£8.35m severance paid at BBC Wales, FOI reveals
BBC Cymru Wales has paid out £8.35m in redundancy packages over the past five years, a Freedom of Information (FOI) request has uncovered.
The Western Mail newspaper had asked for the total amount paid on severance packages over £30,000.
The paper was told there were 127 staff members made redundant who received more than the specified amount.
BBC Cymru Wales said the redundancies will save more than £146m over nine years from 2008 to 2017.
A cap of £150,000 has been introduced on all future payments.
The FOI request comes after controversy over BBC severance payments, including almost £1m paid to former deputy director general Mark Byford.
The Western Mail had also wanted to know the job titles of the staff who received the payments - and how the redundancy amount was calculated.
In a letter of response the BBC refused to disclose this information to protect the individuals involved, citing the Data Protection Act 1998.
The broadcaster said the decision to reduce the workforce was taken by the BBC Executive following two licence fee settlements agreed with the UK government in 2007 and 2010.
It added that savings were being made under two restructuring schemes - Continuous Improvement and Delivering Quality First.
A BBC Cymru Wales spokesperson said: "Like the rest of the BBC, BBC Cymru Wales has faced significant savings targets over the last few years.
"In that context, these redundancies will have delivered more than £146m of savings in the nine years from 2008 to 2017 and a cap of £150k has been introduced on all future severance payments."
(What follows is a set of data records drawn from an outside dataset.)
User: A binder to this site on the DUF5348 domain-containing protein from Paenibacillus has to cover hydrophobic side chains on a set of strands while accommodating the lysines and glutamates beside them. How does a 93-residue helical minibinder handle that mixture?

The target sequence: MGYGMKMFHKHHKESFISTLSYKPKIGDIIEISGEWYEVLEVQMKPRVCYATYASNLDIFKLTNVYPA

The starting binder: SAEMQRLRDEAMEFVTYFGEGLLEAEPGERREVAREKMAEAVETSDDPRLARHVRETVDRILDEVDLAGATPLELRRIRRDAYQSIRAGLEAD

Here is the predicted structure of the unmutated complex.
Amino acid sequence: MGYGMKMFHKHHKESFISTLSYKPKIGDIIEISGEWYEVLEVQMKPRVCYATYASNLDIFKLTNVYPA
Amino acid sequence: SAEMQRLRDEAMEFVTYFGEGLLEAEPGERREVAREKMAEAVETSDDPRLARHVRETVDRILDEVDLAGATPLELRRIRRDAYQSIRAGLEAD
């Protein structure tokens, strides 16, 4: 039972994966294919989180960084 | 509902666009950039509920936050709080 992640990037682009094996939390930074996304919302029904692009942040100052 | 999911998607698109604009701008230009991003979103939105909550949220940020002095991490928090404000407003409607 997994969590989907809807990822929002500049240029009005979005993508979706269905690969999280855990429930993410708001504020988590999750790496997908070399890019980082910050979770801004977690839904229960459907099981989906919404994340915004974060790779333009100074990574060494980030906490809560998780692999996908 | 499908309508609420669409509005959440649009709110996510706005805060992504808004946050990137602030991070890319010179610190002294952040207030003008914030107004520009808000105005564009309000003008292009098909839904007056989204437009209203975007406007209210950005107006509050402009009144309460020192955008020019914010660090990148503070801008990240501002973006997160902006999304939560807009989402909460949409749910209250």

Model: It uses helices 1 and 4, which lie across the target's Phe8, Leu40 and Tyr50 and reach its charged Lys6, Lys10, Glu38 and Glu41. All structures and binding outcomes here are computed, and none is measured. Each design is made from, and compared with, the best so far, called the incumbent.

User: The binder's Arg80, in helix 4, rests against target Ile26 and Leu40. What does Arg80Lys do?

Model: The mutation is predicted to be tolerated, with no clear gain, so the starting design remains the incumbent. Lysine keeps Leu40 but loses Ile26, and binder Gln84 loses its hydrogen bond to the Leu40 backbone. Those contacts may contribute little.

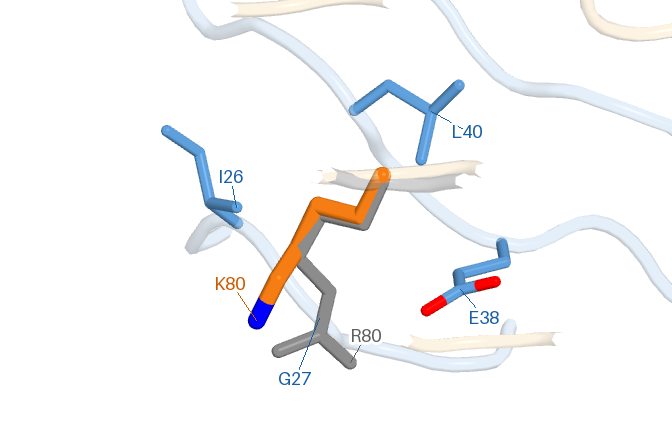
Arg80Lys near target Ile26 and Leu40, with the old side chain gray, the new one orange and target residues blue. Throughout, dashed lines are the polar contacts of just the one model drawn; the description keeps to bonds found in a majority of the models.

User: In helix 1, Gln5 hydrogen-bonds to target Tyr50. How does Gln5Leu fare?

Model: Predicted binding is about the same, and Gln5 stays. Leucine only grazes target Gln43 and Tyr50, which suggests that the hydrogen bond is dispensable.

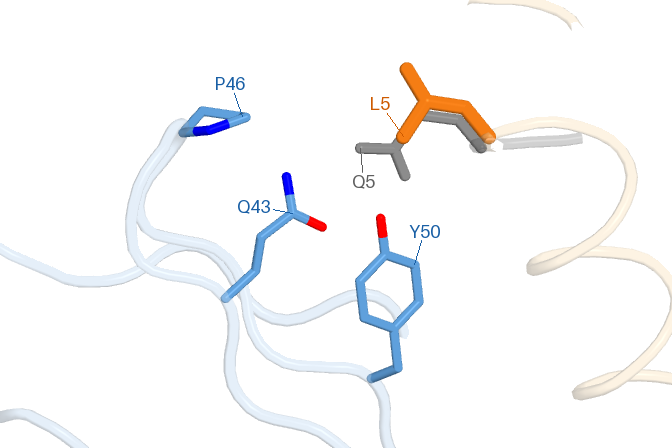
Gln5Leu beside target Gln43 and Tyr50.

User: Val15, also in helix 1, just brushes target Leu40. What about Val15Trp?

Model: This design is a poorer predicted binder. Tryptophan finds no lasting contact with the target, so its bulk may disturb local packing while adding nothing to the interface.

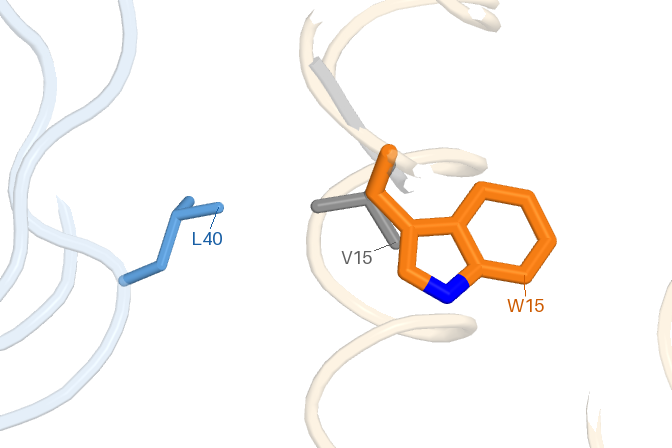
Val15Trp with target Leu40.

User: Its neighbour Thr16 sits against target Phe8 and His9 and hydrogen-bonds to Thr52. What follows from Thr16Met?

Matthew Sinclair, the chief executive of the campaign group TaxPayers' Alliance said "overly generous pay-offs" run the risk of undermining any savings by the BBC.
"Not only do they add to the bill faced by families but they also divert resources away from where they should be focused - actual programming," he said.
"It's vital that the broadcaster is as transparent as possible about payouts and redundancies, so licence fee payers can scrutinise the deals BBC bosses are agreeing to."